Seguindo a orientação dos aliados, Dilma procurou se aproximar dos eleitores. As barreiras que normalmente são colocadas nos locais em que ela dá entrevista foram retiradas. O púlpito, onde são colocados os microfones e gravadores, até foi instalado no local, mas desapareceu minutos antes da candidata chegar. A petista, como sugerido pelo seu comando de campanha, aproximou-se dos jornalistas e foi cercada por dezenas de pessoas.
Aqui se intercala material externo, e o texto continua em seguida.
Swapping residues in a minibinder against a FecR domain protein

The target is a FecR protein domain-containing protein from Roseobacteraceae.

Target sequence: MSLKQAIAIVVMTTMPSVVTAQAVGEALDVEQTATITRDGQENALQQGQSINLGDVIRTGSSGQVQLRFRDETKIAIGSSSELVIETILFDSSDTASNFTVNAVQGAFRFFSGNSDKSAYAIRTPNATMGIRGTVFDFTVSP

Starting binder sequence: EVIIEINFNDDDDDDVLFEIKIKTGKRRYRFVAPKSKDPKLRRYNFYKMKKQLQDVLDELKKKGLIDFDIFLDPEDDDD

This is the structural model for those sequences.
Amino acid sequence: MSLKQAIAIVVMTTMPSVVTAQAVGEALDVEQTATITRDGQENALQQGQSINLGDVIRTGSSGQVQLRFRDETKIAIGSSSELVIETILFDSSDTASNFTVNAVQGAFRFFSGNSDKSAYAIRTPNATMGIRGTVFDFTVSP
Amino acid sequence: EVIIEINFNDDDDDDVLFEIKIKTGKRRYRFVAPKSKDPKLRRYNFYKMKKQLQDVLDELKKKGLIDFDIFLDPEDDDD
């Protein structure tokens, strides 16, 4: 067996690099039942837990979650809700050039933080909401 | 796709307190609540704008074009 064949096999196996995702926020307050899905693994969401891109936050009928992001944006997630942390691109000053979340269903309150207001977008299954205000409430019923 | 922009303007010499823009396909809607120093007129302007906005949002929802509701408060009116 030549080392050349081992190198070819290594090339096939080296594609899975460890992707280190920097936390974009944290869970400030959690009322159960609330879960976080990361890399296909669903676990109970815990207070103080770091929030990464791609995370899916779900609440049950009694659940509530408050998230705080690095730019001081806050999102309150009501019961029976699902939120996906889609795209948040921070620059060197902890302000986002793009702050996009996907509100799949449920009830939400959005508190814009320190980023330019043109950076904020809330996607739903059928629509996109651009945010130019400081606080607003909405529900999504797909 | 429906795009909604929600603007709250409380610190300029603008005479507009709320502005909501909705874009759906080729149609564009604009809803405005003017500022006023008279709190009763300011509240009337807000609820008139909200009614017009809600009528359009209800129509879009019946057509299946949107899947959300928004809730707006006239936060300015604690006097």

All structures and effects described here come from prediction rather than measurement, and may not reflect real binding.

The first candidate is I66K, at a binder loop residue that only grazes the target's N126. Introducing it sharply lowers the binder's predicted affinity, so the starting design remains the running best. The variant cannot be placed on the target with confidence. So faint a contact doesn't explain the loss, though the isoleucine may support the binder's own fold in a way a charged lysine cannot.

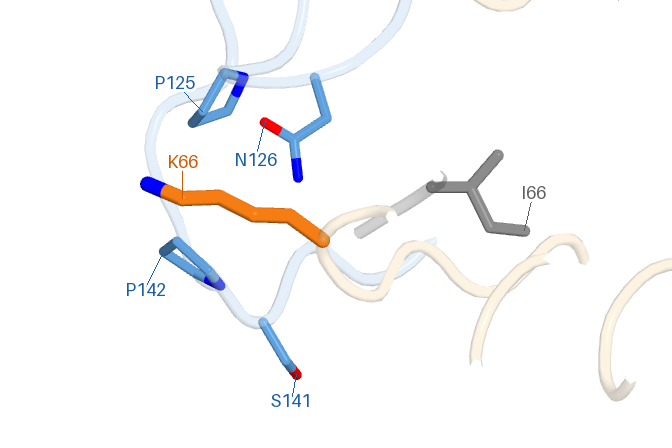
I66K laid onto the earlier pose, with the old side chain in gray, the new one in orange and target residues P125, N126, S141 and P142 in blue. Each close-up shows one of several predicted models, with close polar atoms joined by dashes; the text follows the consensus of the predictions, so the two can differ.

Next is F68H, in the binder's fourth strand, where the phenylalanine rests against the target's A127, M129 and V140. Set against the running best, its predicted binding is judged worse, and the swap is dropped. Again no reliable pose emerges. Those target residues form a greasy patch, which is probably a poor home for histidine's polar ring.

Ela estava sorridente e cumprimentou eleitores e políticos com beijos e tapinhas nas costas.

 

"Eu quero começar por aqui (Baixada Fluminense) porque nós vamos priorizar duas questões muito importantes: tratamento de água e esgotamento sanitário", anunciou Dilma. "E aqui nós fizemos um esforço muito grande, porque durante muitos anos a Baixada ficou sem os investimentos que beneficiariam a vida concreta das pessoas", explicou a petista.

 

Dilma estava acompanhada do governador reeleito Sérgio Cabral Filho (PMDB) e os dois candidatos ao Senado que venceram a eleição do Rio, Lindberg Farias (PT) e Marcelo Crivella (PRB) - este também reeleito e importante interlocutor da candidata junto ao eleitorado evangélico, uma vez que é bispo licenciado da Igreja Universal do Reino de Deus e sobrinho de seu fundador, Edir Macedo.

 

Ao lado do governador, a petista fez promessa com o principal programa do peemedebista na área de Segurança Pública. Disse que, se eleita, levaria para as cidades da região as Unidades de Polícia Pacificadora (UPPs). O programa consiste na ocupação permanente de comunidade anteriormente dominadas por quadrilhas de traficante armados e conta com 12 unidades na capital.

 

"Nós iremos aqui levar para a Baixada as Unidades de Polícia Pacificadora, que estão dando tão certo lá no Rio. Trazer para cá significa melhorias não só nas condições de vida. Porque o que interessa é a vida das pessoas e a segurança é uma questão central", disse Dilma.

 

A carreata da petista foi acompanhada por dezenas de políticos de várias regiões do Rio. Muitos eleitos deputados estaduais e federais no domingo. O tom dos aliados era de dedicação total à campanha de Dilma no segundo turno.

 

O trajeto, que previa passagens pelas cidades de Belford Roxo e São João de Meriti, foi interrompido ainda em Caxias, depois de pouco mais de uma hora do início do evento.

 

Para tentar compensar a ausência do presidente Luiz Inácio Lula da Silva, um correligionário participou da carreata com um carro de som na qual um discurso do líder máximo do PT era repetido insistentemente. "Votar na Dilma é votar em mim. Com a certeza de um governo ainda melhor. Ela é a certeza do Brasil continuar mudando".